### WORK INSTRUCTIONS
In the records below, find each line containing the word "Repeated" and copy it.

### DATA RECORDS
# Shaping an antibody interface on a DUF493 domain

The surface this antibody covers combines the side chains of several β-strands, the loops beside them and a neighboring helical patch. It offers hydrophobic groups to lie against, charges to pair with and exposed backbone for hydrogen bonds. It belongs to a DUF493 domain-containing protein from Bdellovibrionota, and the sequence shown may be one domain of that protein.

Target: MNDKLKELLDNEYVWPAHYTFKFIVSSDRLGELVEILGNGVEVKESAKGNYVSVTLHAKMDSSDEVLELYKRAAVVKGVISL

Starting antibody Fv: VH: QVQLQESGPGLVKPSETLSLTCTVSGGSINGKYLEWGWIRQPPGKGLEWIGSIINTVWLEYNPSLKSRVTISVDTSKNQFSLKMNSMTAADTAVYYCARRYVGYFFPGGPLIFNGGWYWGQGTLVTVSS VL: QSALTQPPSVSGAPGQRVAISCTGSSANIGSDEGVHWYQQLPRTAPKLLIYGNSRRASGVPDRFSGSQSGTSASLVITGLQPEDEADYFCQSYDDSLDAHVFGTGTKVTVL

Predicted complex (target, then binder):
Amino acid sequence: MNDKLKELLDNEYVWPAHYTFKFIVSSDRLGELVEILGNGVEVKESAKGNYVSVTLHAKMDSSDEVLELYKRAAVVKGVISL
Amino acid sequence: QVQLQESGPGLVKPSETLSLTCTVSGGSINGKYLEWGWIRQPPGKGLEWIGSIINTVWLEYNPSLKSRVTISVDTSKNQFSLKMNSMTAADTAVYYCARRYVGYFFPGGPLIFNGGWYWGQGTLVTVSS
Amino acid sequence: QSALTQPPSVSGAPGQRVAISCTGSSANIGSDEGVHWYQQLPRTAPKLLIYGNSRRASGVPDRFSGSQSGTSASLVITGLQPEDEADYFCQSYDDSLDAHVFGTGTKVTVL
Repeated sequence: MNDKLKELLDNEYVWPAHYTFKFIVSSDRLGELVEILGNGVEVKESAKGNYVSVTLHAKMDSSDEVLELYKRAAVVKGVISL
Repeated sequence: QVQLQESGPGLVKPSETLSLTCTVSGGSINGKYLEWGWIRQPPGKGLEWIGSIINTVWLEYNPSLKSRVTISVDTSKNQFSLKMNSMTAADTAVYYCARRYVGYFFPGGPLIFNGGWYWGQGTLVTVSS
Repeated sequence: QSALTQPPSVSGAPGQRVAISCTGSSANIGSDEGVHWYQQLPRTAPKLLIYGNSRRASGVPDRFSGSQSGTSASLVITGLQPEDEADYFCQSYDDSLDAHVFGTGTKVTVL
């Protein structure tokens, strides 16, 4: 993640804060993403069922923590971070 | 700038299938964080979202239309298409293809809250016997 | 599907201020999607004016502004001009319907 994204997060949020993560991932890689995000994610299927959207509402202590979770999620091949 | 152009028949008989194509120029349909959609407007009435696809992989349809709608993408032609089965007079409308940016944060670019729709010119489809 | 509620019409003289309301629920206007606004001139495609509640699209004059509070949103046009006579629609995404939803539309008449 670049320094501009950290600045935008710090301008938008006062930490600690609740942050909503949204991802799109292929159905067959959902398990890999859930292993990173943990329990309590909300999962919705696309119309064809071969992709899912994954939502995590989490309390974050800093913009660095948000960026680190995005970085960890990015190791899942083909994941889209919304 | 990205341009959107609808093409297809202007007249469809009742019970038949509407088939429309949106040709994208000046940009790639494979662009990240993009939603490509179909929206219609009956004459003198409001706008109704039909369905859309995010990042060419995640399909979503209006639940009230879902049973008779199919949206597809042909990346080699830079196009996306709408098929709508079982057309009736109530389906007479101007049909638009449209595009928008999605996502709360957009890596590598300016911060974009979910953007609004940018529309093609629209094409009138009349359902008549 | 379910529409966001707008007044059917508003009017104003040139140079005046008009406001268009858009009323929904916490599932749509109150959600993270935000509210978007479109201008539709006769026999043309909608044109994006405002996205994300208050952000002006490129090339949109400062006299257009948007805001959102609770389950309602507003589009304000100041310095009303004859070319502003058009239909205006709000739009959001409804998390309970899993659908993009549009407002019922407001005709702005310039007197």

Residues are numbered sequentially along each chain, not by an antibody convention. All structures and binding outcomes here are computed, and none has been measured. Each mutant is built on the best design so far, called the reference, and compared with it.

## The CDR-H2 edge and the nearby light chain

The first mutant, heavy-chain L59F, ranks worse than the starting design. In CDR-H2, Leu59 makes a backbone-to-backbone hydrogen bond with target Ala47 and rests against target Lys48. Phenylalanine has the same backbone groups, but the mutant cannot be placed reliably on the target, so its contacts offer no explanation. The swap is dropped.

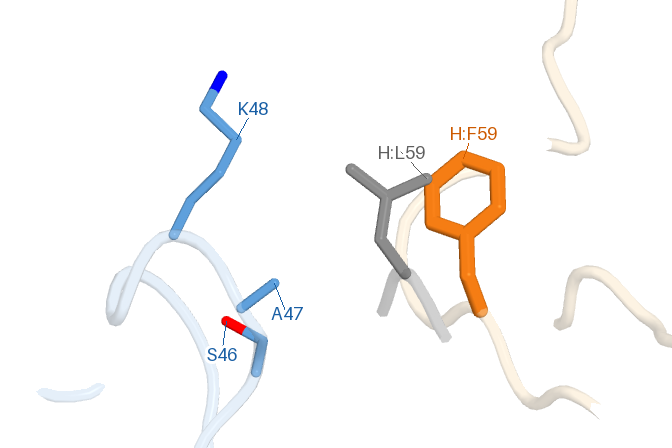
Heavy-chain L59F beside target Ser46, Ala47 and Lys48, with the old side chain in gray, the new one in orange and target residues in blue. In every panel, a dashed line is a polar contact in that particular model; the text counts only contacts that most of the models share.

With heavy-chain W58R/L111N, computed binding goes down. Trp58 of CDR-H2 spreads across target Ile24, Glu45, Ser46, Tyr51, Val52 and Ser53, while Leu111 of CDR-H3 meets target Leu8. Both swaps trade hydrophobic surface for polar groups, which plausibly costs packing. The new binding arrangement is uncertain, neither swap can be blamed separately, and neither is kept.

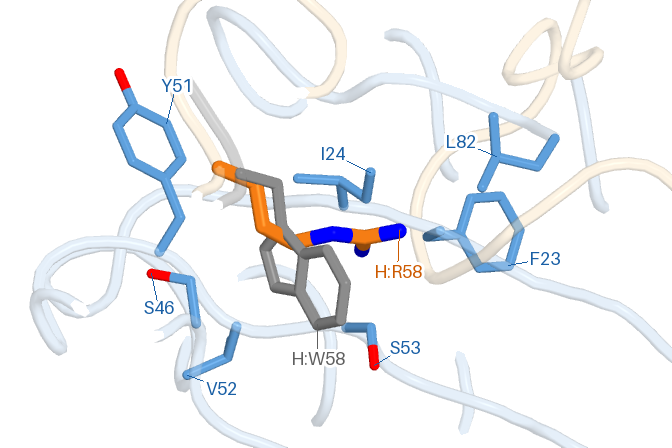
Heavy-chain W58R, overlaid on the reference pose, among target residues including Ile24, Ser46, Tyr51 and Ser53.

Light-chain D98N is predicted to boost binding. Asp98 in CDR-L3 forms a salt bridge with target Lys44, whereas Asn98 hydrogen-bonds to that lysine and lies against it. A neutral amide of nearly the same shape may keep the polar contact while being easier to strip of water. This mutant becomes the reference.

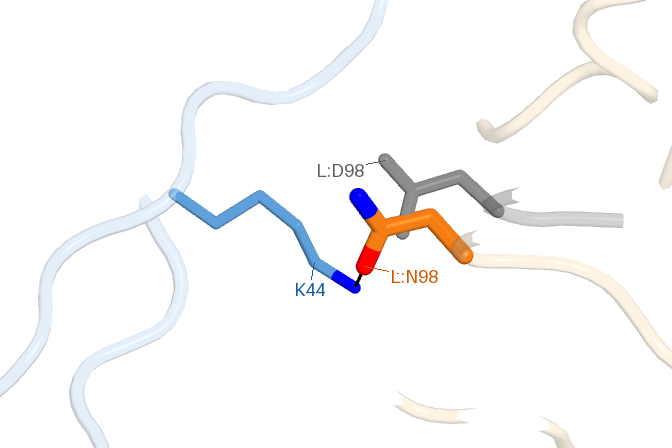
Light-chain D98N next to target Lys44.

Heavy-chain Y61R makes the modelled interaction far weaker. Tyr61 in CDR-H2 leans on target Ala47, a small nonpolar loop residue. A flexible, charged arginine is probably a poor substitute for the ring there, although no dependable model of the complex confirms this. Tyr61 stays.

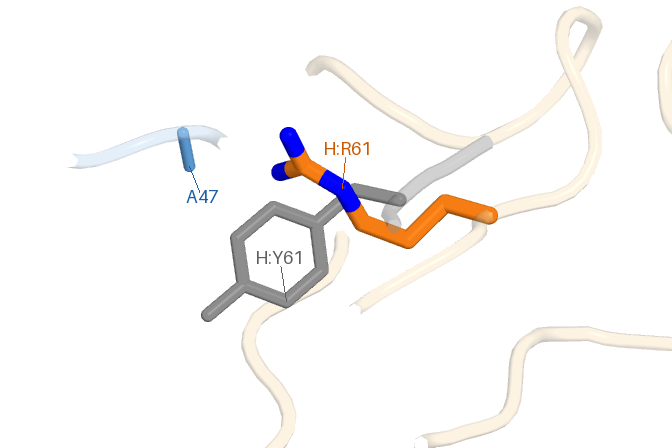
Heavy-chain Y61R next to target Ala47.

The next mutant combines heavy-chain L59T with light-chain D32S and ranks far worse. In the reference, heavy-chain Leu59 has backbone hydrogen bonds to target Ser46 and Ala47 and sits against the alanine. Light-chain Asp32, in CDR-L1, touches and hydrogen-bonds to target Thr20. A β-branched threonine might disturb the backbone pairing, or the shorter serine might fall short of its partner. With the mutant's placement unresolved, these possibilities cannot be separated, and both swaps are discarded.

### SOLUTION
Repeated sequence: MNDKLKELLDNEYVWPAHYTFKFIVSSDRLGELVEILGNGVEVKESAKGNYVSVTLHAKMDSSDEVLELYKRAAVVKGVISL
Repeated sequence: QVQLQESGPGLVKPSETLSLTCTVSGGSINGKYLEWGWIRQPPGKGLEWIGSIINTVWLEYNPSLKSRVTISVDTSKNQFSLKMNSMTAADTAVYYCARRYVGYFFPGGPLIFNGGWYWGQGTLVTVSS
Repeated sequence: QSALTQPPSVSGAPGQRVAISCTGSSANIGSDEGVHWYQQLPRTAPKLLIYGNSRRASGVPDRFSGSQSGTSASLVITGLQPEDEADYFCQSYDDSLDAHVFGTGTKVTVL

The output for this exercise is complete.